* THE DATA *
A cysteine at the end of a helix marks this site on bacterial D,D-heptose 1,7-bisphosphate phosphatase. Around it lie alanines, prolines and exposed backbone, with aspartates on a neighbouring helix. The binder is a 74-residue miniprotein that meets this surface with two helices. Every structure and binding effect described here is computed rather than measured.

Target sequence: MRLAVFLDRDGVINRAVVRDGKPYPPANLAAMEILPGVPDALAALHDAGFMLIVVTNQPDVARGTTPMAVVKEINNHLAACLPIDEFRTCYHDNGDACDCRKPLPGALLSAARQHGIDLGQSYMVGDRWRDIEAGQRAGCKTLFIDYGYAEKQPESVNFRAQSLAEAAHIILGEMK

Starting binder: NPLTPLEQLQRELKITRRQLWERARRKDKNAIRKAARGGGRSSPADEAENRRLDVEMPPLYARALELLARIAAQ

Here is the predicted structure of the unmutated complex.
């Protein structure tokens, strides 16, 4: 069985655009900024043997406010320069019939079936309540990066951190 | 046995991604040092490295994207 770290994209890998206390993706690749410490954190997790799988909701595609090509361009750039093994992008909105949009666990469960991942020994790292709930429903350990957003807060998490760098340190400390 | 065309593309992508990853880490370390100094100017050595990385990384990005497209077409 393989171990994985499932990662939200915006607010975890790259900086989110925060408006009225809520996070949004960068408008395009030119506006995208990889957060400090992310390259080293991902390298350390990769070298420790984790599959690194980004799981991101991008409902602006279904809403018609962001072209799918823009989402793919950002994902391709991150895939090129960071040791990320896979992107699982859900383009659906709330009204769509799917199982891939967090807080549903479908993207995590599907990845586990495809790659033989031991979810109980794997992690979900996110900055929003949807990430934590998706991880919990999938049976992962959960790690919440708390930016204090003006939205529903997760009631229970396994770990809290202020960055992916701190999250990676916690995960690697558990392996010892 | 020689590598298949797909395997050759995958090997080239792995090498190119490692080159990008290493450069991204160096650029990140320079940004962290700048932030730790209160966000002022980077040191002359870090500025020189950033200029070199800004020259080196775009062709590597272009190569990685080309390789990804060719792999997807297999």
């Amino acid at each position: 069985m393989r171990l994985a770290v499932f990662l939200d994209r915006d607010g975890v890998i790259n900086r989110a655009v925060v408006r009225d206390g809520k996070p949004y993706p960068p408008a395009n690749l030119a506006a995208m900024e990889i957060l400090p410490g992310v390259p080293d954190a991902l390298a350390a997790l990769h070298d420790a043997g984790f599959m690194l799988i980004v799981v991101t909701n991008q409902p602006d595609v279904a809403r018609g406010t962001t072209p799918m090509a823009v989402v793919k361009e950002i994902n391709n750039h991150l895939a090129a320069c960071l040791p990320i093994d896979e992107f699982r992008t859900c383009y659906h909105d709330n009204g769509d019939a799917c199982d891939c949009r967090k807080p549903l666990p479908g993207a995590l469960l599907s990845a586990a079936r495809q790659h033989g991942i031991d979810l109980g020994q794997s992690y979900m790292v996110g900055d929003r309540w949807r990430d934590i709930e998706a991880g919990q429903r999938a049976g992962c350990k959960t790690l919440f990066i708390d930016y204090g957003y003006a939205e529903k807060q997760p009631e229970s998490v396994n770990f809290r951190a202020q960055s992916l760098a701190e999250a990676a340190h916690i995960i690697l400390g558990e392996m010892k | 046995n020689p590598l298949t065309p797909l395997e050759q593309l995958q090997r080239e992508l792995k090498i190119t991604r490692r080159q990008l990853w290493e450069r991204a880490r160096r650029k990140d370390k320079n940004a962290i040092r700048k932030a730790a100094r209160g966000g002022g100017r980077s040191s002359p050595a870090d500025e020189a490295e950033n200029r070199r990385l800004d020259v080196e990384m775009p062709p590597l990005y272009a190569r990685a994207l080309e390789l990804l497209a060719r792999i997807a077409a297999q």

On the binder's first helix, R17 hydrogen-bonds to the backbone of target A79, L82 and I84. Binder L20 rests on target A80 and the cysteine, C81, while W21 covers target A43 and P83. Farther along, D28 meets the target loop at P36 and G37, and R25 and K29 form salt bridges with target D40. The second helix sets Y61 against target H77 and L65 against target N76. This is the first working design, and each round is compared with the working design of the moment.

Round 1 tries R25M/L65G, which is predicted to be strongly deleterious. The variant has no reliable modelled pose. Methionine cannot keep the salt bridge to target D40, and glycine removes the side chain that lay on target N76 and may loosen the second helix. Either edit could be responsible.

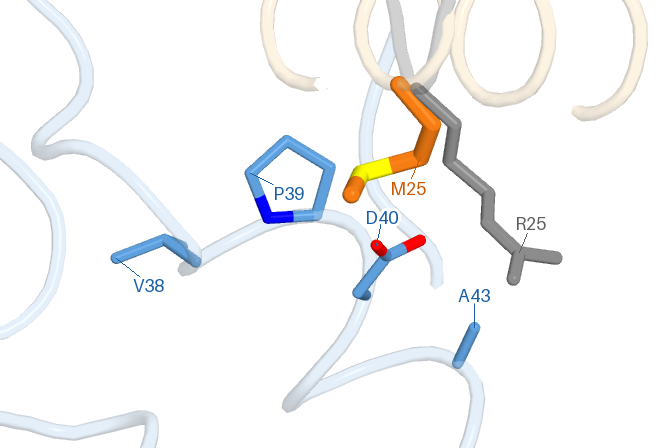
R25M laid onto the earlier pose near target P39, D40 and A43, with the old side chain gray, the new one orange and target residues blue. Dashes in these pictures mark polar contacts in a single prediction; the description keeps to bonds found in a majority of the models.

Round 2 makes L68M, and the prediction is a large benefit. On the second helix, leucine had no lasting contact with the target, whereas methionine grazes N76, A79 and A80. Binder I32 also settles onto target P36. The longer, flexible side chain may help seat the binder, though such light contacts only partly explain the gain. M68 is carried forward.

* INSTRUCTIONS FOR THE TASK *
Your response must reproduce every line of the data exactly, with images omitted.

* SOLUTION TO THIS EXERCISE *
A cysteine at the end of a helix marks this site on bacterial D,D-heptose 1,7-bisphosphate phosphatase. Around it lie alanines, prolines and exposed backbone, with aspartates on a neighbouring helix. The binder is a 74-residue miniprotein that meets this surface with two helices. Every structure and binding effect described here is computed rather than measured.

Target sequence: MRLAVFLDRDGVINRAVVRDGKPYPPANLAAMEILPGVPDALAALHDAGFMLIVVTNQPDVARGTTPMAVVKEINNHLAACLPIDEFRTCYHDNGDACDCRKPLPGALLSAARQHGIDLGQSYMVGDRWRDIEAGQRAGCKTLFIDYGYAEKQPESVNFRAQSLAEAAHIILGEMK

Starting binder: NPLTPLEQLQRELKITRRQLWERARRKDKNAIRKAARGGGRSSPADEAENRRLDVEMPPLYARALELLARIAAQ

Here is the predicted structure of the unmutated complex.
């Protein structure tokens, strides 16, 4: 069985655009900024043997406010320069019939079936309540990066951190 | 046995991604040092490295994207 770290994209890998206390993706690749410490954190997790799988909701595609090509361009750039093994992008909105949009666990469960991942020994790292709930429903350990957003807060998490760098340190400390 | 065309593309992508990853880490370390100094100017050595990385990384990005497209077409 393989171990994985499932990662939200915006607010975890790259900086989110925060408006009225809520996070949004960068408008395009030119506006995208990889957060400090992310390259080293991902390298350390990769070298420790984790599959690194980004799981991101991008409902602006279904809403018609962001072209799918823009989402793919950002994902391709991150895939090129960071040791990320896979992107699982859900383009659906709330009204769509799917199982891939967090807080549903479908993207995590599907990845586990495809790659033989031991979810109980794997992690979900996110900055929003949807990430934590998706991880919990999938049976992962959960790690919440708390930016204090003006939205529903997760009631229970396994770990809290202020960055992916701190999250990676916690995960690697558990392996010892 | 020689590598298949797909395997050759995958090997080239792995090498190119490692080159990008290493450069991204160096650029990140320079940004962290700048932030730790209160966000002022980077040191002359870090500025020189950033200029070199800004020259080196775009062709590597272009190569990685080309390789990804060719792999997807297999």
């Amino acid at each position: 069985m393989r171990l994985a770290v499932f990662l939200d994209r915006d607010g975890v890998i790259n900086r989110a655009v925060v408006r009225d206390g809520k996070p949004y993706p960068p408008a395009n690749l030119a506006a995208m900024e990889i957060l400090p410490g992310v390259p080293d954190a991902l390298a350390a997790l990769h070298d420790a043997g984790f599959m690194l799988i980004v799981v991101t909701n991008q409902p602006d595609v279904a809403r018609g406010t962001t072209p799918m090509a823009v989402v793919k361009e950002i994902n391709n750039h991150l895939a090129a320069c960071l040791p990320i093994d896979e992107f699982r992008t859900c383009y659906h909105d709330n009204g769509d019939a799917c199982d891939c949009r967090k807080p549903l666990p479908g993207a995590l469960l599907s990845a586990a079936r495809q790659h033989g991942i031991d979810l109980g020994q794997s992690y979900m790292v996110g900055d929003r309540w949807r990430d934590i709930e998706a991880g919990q429903r999938a049976g992962c350990k959960t790690l919440f990066i708390d930016y204090g957003y003006a939205e529903k807060q997760p009631e229970s998490v396994n770990f809290r951190a202020q960055s992916l760098a701190e999250a990676a340190h916690i995960i690697l400390g558990e392996m010892k | 046995n020689p590598l298949t065309p797909l395997e050759q593309l995958q090997r080239e992508l792995k090498i190119t991604r490692r080159q990008l990853w290493e450069r991204a880490r160096r650029k990140d370390k320079n940004a962290i040092r700048k932030a730790a100094r209160g966000g002022g100017r980077s040191s002359p050595a870090d500025e020189a490295e950033n200029r070199r990385l800004d020259v080196e990384m775009p062709p590597l990005y272009a190569r990685a994207l080309e390789l990804l497209a060719r792999i997807a077409a297999q």

On the binder's first helix, R17 hydrogen-bonds to the backbone of target A79, L82 and I84. Binder L20 rests on target A80 and the cysteine, C81, while W21 covers target A43 and P83. Farther along, D28 meets the target loop at P36 and G37, and R25 and K29 form salt bridges with target D40. The second helix sets Y61 against target H77 and L65 against target N76. This is the first working design, and each round is compared with the working design of the moment.

Round 1 tries R25M/L65G, which is predicted to be strongly deleterious. The variant has no reliable modelled pose. Methionine cannot keep the salt bridge to target D40, and glycine removes the side chain that lay on target N76 and may loosen the second helix. Either edit could be responsible.

R25M laid onto the earlier pose near target P39, D40 and A43, with the old side chain gray, the new one orange and target residues blue. Dashes in these pictures mark polar contacts in a single prediction; the description keeps to bonds found in a majority of the models.

Round 2 makes L68M, and the prediction is a large benefit. On the second helix, leucine had no lasting contact with the target, whereas methionine grazes N76, A79 and A80. Binder I32 also settles onto target P36. The longer, flexible side chain may help seat the binder, though such light contacts only partly explain the gain. M68 is carried forward.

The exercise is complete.